• [What you should do]: What comes back must be the data itself, retyped exactly.

___ Record extracts

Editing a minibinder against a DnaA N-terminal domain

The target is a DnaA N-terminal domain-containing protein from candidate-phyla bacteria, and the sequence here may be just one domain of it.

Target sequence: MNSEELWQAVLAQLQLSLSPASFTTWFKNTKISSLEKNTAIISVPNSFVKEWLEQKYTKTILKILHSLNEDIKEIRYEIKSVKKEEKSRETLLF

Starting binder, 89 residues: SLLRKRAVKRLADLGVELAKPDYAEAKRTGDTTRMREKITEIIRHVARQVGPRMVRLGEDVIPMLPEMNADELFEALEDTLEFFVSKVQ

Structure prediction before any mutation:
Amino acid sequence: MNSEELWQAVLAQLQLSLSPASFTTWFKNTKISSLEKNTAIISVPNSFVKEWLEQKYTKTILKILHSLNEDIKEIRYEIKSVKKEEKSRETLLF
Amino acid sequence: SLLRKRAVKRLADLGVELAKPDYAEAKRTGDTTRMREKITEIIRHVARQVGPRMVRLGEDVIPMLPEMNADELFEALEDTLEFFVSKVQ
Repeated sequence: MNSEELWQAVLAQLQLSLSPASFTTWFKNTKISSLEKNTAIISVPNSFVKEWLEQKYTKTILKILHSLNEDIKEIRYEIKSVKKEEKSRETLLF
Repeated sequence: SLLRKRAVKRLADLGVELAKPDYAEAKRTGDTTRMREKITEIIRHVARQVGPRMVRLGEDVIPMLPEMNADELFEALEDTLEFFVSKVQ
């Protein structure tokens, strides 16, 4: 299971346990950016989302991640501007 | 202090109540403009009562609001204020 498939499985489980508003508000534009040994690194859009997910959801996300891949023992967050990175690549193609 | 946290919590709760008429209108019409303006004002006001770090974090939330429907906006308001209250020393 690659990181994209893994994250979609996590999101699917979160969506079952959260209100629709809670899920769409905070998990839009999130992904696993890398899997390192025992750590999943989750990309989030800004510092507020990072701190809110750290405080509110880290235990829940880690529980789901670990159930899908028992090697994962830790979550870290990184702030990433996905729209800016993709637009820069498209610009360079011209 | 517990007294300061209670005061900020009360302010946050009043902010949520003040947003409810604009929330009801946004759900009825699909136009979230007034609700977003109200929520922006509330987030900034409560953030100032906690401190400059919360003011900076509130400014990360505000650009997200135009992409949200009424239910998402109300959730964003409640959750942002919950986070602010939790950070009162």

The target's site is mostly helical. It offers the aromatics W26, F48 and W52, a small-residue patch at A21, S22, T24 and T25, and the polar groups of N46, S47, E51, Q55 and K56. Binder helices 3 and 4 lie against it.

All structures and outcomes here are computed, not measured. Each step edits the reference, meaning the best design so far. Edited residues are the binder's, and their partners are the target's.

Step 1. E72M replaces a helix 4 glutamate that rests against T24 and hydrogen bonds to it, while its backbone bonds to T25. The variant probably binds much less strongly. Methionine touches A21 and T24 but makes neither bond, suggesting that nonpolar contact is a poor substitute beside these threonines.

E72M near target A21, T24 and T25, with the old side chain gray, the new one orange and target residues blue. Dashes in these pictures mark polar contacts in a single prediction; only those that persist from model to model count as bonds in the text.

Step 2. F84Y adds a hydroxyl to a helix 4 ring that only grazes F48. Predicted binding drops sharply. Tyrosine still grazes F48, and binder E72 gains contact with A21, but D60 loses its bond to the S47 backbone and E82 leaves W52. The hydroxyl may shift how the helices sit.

______

• [Task result]:
Editing a minibinder against a DnaA N-terminal domain

The target is a DnaA N-terminal domain-containing protein from candidate-phyla bacteria, and the sequence here may be just one domain of it.

Target sequence: MNSEELWQAVLAQLQLSLSPASFTTWFKNTKISSLEKNTAIISVPNSFVKEWLEQKYTKTILKILHSLNEDIKEIRYEIKSVKKEEKSRETLLF

Starting binder, 89 residues: SLLRKRAVKRLADLGVELAKPDYAEAKRTGDTTRMREKITEIIRHVARQVGPRMVRLGEDVIPMLPEMNADELFEALEDTLEFFVSKVQ

Structure prediction before any mutation:
Amino acid sequence: MNSEELWQAVLAQLQLSLSPASFTTWFKNTKISSLEKNTAIISVPNSFVKEWLEQKYTKTILKILHSLNEDIKEIRYEIKSVKKEEKSRETLLF
Amino acid sequence: SLLRKRAVKRLADLGVELAKPDYAEAKRTGDTTRMREKITEIIRHVARQVGPRMVRLGEDVIPMLPEMNADELFEALEDTLEFFVSKVQ
Repeated sequence: MNSEELWQAVLAQLQLSLSPASFTTWFKNTKISSLEKNTAIISVPNSFVKEWLEQKYTKTILKILHSLNEDIKEIRYEIKSVKKEEKSRETLLF
Repeated sequence: SLLRKRAVKRLADLGVELAKPDYAEAKRTGDTTRMREKITEIIRHVARQVGPRMVRLGEDVIPMLPEMNADELFEALEDTLEFFVSKVQ
């Protein structure tokens, strides 16, 4: 299971346990950016989302991640501007 | 202090109540403009009562609001204020 498939499985489980508003508000534009040994690194859009997910959801996300891949023992967050990175690549193609 | 946290919590709760008429209108019409303006004002006001770090974090939330429907906006308001209250020393 690659990181994209893994994250979609996590999101699917979160969506079952959260209100629709809670899920769409905070998990839009999130992904696993890398899997390192025992750590999943989750990309989030800004510092507020990072701190809110750290405080509110880290235990829940880690529980789901670990159930899908028992090697994962830790979550870290990184702030990433996905729209800016993709637009820069498209610009360079011209 | 517990007294300061209670005061900020009360302010946050009043902010949520003040947003409810604009929330009801946004759900009825699909136009979230007034609700977003109200929520922006509330987030900034409560953030100032906690401190400059919360003011900076509130400014990360505000650009997200135009992409949200009424239910998402109300959730964003409640959750942002919950986070602010939790950070009162």

The target's site is mostly helical. It offers the aromatics W26, F48 and W52, a small-residue patch at A21, S22, T24 and T25, and the polar groups of N46, S47, E51, Q55 and K56. Binder helices 3 and 4 lie against it.

All structures and outcomes here are computed, not measured. Each step edits the reference, meaning the best design so far. Edited residues are the binder's, and their partners are the target's.

Step 1. E72M replaces a helix 4 glutamate that rests against T24 and hydrogen bonds to it, while its backbone bonds to T25. The variant probably binds much less strongly. Methionine touches A21 and T24 but makes neither bond, suggesting that nonpolar contact is a poor substitute beside these threonines.

E72M near target A21, T24 and T25, with the old side chain gray, the new one orange and target residues blue. Dashes in these pictures mark polar contacts in a single prediction; only those that persist from model to model count as bonds in the text.

Step 2. F84Y adds a hydroxyl to a helix 4 ring that only grazes F48. Predicted binding drops sharply. Tyrosine still grazes F48, and binder E72 gains contact with A21, but D60 loses its bond to the S47 backbone and E82 leaves W52. The hydroxyl may shift how the helices sit.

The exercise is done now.